Monday, August 15, 2005

Manufactured Meat

The idea of growing meat as an industrial process not requiring the life of an animal is very distressing to me, and I don't quite understand my feelings. I have always thought that it was wrong to be a vegetarian in order to wash your hands of the suffering of individual animals. As satisfying to the conscience as it may be, if no one were to eat them, they would simply disappear. To humans, large animals are either useful or a nuisance. Land-use pressures and the basic Malthusian process insure that we will slowly chip away at wildlands until they are gone. Perhaps a pitiful remnant of the original population will remain as pets for the wealthy, much as horses are used in the US today. Yes I know that the Amish maintain work horses, and that ranchers still use them, but you can't argue that they hold a secure place in perpetuity. People don't even go to the races anymore.

8/15/2005 1:10 AM

2 Comments:

At Monday, August 15, 2005 7:37:00 AM, Blogger mal said...

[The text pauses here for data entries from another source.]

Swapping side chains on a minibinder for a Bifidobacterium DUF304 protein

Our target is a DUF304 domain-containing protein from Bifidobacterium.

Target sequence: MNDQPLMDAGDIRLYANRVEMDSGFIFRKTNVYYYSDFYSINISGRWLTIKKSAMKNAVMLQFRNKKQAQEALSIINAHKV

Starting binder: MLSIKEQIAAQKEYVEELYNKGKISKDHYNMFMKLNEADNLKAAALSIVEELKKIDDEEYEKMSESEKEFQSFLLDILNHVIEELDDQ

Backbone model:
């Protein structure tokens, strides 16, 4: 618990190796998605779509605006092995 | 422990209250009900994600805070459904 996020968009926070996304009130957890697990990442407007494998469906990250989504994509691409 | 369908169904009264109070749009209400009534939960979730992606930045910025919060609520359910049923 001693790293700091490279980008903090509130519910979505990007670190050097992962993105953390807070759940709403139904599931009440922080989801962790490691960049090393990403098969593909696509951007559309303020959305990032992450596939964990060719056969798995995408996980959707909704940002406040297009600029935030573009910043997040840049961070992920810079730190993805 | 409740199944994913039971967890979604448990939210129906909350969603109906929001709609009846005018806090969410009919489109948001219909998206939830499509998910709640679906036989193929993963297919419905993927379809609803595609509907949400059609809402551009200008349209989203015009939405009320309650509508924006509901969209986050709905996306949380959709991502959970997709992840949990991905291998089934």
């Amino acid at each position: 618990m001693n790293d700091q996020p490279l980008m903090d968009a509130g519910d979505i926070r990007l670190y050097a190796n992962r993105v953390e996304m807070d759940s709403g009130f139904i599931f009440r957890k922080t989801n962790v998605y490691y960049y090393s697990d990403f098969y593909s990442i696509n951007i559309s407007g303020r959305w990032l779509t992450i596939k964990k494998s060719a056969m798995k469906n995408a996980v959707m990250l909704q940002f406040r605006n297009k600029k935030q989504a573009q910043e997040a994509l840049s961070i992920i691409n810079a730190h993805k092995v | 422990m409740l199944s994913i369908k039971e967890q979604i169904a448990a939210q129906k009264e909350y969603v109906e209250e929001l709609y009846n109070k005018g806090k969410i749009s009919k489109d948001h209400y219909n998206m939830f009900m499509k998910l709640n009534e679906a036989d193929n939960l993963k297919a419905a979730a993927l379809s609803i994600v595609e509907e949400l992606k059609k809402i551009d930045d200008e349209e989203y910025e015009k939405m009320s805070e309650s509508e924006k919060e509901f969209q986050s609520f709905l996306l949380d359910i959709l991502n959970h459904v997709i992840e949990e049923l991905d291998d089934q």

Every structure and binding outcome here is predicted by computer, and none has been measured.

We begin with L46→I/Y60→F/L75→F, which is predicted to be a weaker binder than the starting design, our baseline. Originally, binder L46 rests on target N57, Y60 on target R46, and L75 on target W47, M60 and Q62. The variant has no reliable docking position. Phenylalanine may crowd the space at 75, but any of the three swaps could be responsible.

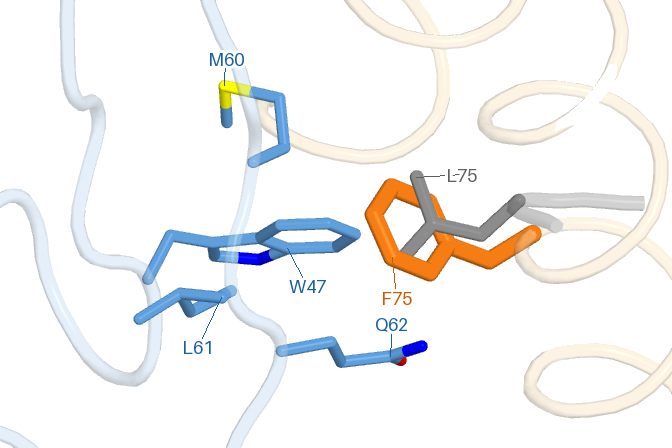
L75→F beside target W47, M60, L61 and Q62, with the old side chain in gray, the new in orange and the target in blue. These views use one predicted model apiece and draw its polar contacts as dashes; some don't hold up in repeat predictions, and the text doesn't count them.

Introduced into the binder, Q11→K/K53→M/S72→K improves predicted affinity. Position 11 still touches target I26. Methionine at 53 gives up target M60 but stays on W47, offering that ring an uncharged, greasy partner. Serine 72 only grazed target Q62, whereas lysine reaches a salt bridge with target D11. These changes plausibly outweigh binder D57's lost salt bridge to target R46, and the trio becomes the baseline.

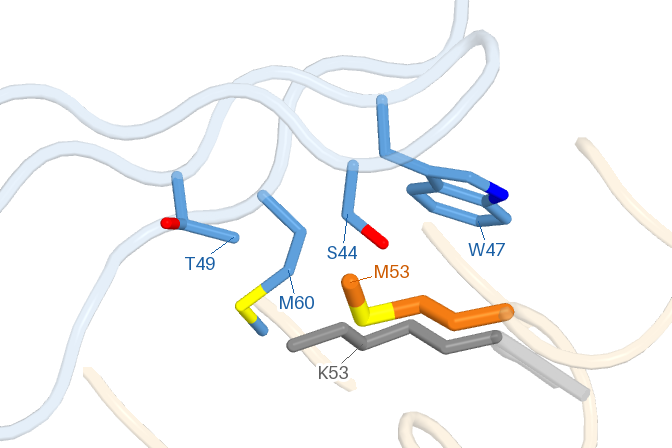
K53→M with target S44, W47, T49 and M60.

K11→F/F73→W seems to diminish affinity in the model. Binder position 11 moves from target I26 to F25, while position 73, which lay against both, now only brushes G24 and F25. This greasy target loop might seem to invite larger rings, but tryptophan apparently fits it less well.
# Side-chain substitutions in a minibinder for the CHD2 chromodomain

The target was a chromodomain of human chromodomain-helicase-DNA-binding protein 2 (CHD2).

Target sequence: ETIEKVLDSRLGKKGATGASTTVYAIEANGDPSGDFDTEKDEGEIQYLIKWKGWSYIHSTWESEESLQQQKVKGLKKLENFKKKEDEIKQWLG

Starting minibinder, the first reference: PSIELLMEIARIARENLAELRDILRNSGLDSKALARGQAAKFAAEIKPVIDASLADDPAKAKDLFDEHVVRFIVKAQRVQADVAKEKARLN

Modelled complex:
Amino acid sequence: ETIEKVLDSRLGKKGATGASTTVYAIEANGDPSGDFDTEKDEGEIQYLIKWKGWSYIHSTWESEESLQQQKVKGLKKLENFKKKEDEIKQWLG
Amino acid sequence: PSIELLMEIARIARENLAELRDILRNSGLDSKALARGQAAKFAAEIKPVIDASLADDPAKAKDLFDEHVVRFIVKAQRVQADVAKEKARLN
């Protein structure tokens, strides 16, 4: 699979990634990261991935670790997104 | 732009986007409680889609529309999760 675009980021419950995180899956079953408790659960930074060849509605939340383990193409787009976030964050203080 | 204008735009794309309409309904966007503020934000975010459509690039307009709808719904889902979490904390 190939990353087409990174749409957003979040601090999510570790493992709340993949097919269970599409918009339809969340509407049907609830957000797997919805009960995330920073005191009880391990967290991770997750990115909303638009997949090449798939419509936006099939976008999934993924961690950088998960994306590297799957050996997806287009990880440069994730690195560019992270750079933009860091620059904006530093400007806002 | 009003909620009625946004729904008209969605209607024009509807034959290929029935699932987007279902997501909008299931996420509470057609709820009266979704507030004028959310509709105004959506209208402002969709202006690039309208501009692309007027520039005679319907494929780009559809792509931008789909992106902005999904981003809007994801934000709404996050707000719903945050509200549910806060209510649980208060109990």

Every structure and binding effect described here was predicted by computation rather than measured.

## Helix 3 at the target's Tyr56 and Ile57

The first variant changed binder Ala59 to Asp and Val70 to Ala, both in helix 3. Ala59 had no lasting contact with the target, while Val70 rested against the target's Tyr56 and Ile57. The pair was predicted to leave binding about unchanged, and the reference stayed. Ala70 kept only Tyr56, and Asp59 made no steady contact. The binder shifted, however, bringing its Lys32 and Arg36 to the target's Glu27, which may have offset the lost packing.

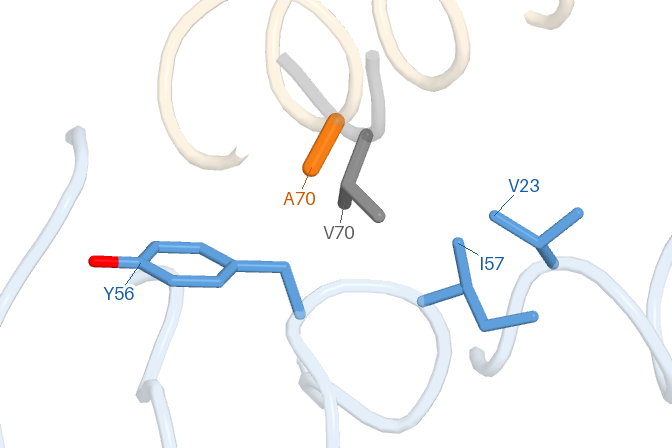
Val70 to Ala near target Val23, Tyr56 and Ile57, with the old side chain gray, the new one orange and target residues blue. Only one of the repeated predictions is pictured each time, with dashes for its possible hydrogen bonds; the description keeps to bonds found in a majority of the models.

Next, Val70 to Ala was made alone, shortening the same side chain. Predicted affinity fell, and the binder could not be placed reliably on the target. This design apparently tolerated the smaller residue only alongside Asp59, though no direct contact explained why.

JJ, intersting view point on the whole PETA thing. I never considered it from that view point and have to agree. As a species, we tend to wipe out creatures that are not useful to us

 
At Monday, August 15, 2005 12:23:00 PM, Blogger jj mollo said...

I don't mean to suggest that we are culpable in this regard. Individuals may act against the trend. Many act with generous hearts. A few are heroic in their defense of the vanishing kingdoms, but we don't yet have the capability to act in a concerted fashion.

Think about the American Bison. It was nearly wiped out by the concerted efforts of a handful of hard-minded men who recognized it as the linch-pin of American Indian culture and resistance. The rest of America had no input into this decision. If we had understood, if we had had the ability to project the power of the state, if we had had the ability to deconstruct the formidable logic promulgated by these men, would we have been able to stop them? There are many similar decisions facing us today, most notably in Brazil.

We have to start acting as if we were really a species, or at least a nation, a single entity capable of choice, rather than as a Von Neumann machine with destructive attributes.